Безусловно, Петр Столыпин во многом воплотил идеи своего предшественника, Сергея Витте, хотя, в отличие от него, Столыпин был публичным политиком и вполне органично смотрелся на трибуне Государственной думы. Трагедия Столыпина была в том, что он стал жертвой собственных идей, поскольку главным препятствием задуманных им системных преобразований стала та самая Дума, которая должна была быть их главной опорой. Поэтому наиболее важные реформы (судебная, местного самоуправления) потерпели неудачу или были существенно искажены.
Кирилл Соловьев:
Революции всегда происходят неожиданно, поскольку чаще всего власть не обрушивается под ударом мощной общественной стихии, а осыпается под грузом собственных ошибок, пороков и противоречий.

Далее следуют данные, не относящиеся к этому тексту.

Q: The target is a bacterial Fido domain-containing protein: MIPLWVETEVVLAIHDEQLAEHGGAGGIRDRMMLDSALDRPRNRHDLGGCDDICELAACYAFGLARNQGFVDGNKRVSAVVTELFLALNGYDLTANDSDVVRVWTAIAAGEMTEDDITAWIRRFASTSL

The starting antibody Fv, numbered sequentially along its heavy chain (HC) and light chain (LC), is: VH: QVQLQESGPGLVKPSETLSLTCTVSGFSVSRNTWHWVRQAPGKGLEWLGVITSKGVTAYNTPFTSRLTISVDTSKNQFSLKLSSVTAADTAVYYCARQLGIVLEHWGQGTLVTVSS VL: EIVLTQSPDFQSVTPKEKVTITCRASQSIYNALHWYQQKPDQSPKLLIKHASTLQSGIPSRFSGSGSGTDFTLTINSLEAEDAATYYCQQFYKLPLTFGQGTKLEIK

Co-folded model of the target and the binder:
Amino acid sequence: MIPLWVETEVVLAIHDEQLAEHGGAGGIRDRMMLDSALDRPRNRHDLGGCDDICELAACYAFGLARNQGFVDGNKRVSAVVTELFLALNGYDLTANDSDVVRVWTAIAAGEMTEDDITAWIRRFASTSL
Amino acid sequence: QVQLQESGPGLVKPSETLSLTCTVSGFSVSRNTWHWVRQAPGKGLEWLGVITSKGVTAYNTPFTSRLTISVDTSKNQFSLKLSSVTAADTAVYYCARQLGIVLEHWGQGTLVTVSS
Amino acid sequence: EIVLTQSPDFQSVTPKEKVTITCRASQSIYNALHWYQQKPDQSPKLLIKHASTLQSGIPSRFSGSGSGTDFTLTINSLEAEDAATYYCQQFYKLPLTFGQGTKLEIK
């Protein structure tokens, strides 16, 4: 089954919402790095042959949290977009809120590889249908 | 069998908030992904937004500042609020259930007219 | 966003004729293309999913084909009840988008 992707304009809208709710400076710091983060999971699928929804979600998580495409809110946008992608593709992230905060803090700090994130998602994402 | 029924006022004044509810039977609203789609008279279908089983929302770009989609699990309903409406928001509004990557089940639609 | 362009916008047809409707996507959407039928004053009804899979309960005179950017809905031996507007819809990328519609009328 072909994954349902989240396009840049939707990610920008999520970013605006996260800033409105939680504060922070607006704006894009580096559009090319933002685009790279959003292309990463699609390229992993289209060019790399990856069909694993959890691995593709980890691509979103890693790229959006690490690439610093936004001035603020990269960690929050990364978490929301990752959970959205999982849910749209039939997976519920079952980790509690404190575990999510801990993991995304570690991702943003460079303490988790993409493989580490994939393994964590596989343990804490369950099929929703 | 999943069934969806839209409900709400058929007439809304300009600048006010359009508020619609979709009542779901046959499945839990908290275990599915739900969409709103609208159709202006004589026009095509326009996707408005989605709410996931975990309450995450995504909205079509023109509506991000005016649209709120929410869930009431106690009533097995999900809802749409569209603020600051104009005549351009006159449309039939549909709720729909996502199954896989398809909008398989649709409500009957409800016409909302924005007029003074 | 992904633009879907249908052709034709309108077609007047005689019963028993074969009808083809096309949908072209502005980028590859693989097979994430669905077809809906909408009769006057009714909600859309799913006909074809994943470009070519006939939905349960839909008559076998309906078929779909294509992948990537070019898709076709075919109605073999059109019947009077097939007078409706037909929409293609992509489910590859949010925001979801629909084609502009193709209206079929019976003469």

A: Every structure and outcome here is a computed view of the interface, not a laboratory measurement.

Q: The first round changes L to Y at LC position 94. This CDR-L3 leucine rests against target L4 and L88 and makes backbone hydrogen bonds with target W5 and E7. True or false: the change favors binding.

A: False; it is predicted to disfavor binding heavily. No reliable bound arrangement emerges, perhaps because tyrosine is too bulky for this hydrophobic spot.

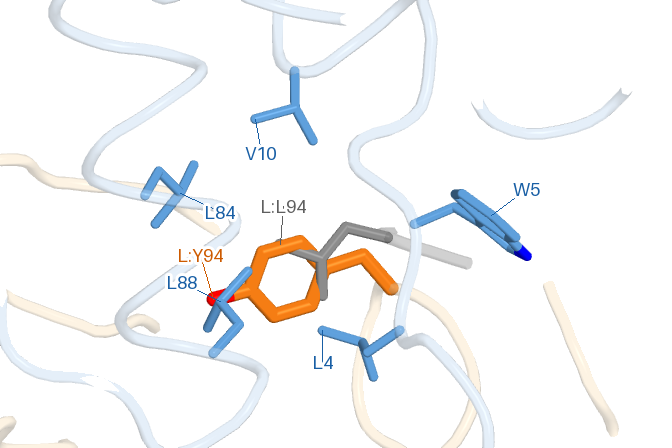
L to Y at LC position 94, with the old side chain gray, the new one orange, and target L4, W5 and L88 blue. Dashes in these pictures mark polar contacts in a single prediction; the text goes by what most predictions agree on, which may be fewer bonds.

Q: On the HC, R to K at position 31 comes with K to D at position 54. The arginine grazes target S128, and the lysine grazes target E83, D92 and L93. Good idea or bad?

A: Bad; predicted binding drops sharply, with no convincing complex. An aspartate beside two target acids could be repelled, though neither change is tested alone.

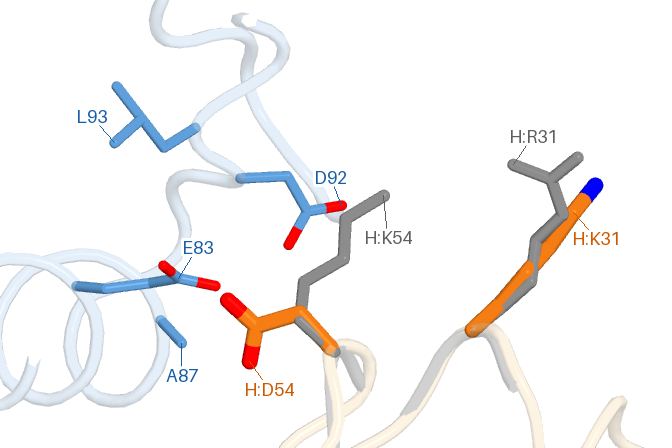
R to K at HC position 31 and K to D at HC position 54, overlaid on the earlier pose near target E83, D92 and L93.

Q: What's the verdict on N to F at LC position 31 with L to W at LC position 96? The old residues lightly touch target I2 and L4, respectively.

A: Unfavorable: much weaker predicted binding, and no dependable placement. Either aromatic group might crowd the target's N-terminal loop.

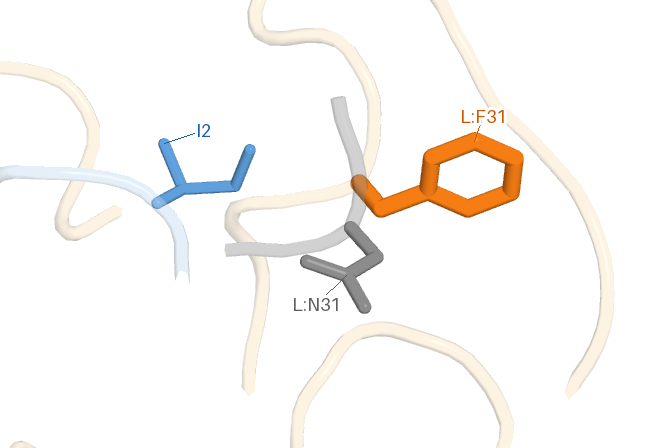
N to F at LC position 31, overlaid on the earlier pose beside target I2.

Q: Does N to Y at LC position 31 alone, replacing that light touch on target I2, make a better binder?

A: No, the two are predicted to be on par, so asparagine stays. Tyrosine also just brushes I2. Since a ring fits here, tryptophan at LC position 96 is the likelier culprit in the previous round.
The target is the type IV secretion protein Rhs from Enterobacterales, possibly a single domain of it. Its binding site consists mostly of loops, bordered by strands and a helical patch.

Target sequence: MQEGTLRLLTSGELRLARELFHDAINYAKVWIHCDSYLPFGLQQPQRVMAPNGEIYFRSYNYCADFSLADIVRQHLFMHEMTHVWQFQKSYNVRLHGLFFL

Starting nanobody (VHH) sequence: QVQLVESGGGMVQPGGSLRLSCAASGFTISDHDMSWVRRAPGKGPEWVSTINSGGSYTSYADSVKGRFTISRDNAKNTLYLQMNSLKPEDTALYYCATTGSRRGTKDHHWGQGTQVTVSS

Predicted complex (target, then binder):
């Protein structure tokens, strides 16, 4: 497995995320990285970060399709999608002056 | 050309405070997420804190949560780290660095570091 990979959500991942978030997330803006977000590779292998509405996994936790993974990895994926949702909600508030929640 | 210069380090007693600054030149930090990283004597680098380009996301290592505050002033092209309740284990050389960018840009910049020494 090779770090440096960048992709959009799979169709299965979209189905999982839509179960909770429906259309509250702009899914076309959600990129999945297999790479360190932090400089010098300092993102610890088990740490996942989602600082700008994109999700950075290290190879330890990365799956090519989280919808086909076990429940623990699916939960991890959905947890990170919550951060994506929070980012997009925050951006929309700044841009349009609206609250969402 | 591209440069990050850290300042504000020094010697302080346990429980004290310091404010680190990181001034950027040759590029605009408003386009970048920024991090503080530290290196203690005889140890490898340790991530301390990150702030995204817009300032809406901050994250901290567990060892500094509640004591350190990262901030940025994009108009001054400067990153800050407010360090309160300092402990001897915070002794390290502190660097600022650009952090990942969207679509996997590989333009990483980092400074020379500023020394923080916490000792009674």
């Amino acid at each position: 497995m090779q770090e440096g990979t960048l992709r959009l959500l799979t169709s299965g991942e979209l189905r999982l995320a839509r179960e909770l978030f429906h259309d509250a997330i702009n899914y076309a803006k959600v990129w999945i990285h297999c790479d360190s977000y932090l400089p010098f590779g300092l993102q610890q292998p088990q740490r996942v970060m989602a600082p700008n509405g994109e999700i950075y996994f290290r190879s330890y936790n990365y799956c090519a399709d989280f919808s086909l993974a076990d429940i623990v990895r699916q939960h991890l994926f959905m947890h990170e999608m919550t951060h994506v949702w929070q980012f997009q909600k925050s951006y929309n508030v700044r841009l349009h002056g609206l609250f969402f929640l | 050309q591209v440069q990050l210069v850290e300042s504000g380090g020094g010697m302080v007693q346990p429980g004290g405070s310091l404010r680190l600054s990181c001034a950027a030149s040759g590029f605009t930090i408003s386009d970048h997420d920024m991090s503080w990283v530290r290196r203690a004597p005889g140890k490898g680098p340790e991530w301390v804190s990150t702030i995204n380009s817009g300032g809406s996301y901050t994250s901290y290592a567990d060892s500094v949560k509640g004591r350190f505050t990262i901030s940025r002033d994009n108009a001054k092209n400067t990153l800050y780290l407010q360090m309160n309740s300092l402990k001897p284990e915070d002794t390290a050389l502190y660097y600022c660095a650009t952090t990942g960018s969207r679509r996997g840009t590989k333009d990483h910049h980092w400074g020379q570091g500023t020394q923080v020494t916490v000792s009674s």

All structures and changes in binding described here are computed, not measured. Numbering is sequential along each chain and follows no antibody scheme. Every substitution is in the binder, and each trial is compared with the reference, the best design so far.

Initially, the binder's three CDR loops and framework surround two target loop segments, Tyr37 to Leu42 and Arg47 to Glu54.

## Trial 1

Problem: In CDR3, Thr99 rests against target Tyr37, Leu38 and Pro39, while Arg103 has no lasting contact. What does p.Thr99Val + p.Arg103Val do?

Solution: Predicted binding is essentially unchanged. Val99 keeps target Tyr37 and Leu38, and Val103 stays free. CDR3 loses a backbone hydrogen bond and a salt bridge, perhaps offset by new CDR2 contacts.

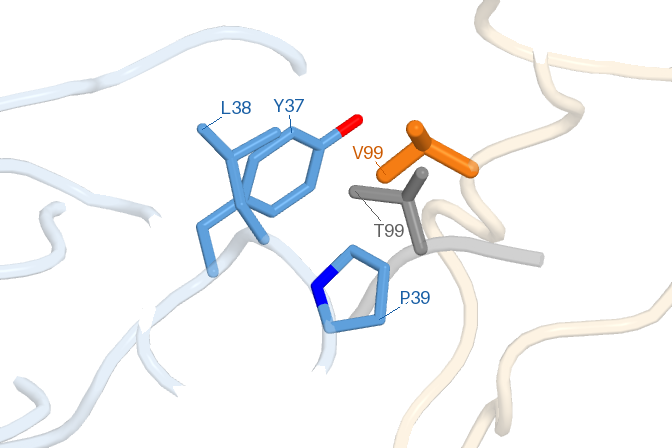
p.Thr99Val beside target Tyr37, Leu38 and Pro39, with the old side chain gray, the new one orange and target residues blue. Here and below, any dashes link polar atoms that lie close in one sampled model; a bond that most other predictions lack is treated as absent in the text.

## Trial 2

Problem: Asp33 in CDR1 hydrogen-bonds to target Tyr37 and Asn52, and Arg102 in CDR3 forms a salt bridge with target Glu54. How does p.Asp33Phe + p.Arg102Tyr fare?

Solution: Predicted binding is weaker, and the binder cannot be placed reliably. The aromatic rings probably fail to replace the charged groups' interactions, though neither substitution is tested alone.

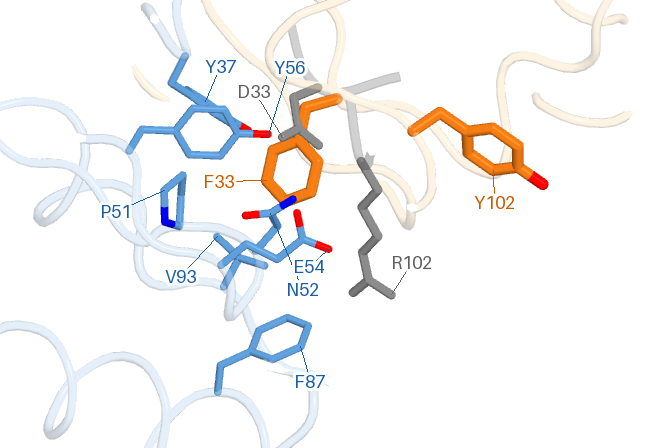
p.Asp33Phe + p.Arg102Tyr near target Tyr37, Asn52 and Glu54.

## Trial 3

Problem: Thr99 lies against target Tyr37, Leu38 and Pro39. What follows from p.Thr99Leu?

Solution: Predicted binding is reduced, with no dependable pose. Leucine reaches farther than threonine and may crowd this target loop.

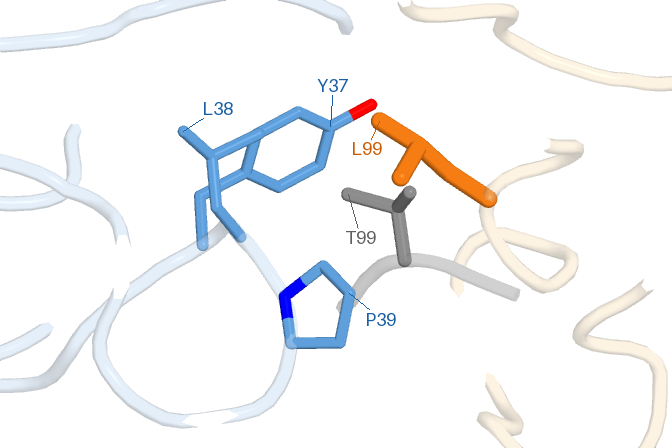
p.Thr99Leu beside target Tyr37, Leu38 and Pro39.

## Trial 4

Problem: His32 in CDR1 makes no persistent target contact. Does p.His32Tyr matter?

Беда России в том, что у нас изменения общества всегда опережали эволюцию правящего режима. Такая асинхронность развития страны постоянно создавала ситуацию вечного противостояния между властью и обществом, которое в начале XX века закономерным образом завершилось революцией.
Проблема была и в сущности русского самодержавия. Вопреки распространенному представлению, роль монарха в императорской России была не столь существенна. Государь во многом был лишь игрушкой в руках различных придворных олигархических группировок. Поскольку ему зачастую приходилось легитимировать решения, принимаемые не им, эту систему невозможно было изменить изнутри. Самодержавие в начале XX века оказалось неспособным самостоятельно поделиться частью своей власти с обществом, поэтому революция была неизбежна.
Константин Морозов:
История России так сложилась, что правящая династия в течение многих десятилетий не могла решиться на коренные преобразования, хотя необходимость их была очевидна еще Екатерине II и особенно Александру I, который предоставил конституцию Польше, Финляндии и даже Бессарабии, но никак не всей империи. Бесконечное затягивание решения насущных социально-экономических и политических проблем в конечном итоге привело Россию к трагедии.
Главный урок русских революций состоит в том, что руководство страны всегда должно адекватно воспринимать реальность, не пытаясь игнорировать ее или подстраивать под свои корыстные интересы. Неспособность власти отвечать на новые исторические вызовы может смести не только правящую верхушку, но и обрушить все государство. Особенность России в том, что в ней правящие режимы не падали под напором возмущенного народа, а долго гнили изнутри, исчезая впоследствии за два-три дня. Так случилось в феврале 1917 года, это же повторилось в августе 1991 года.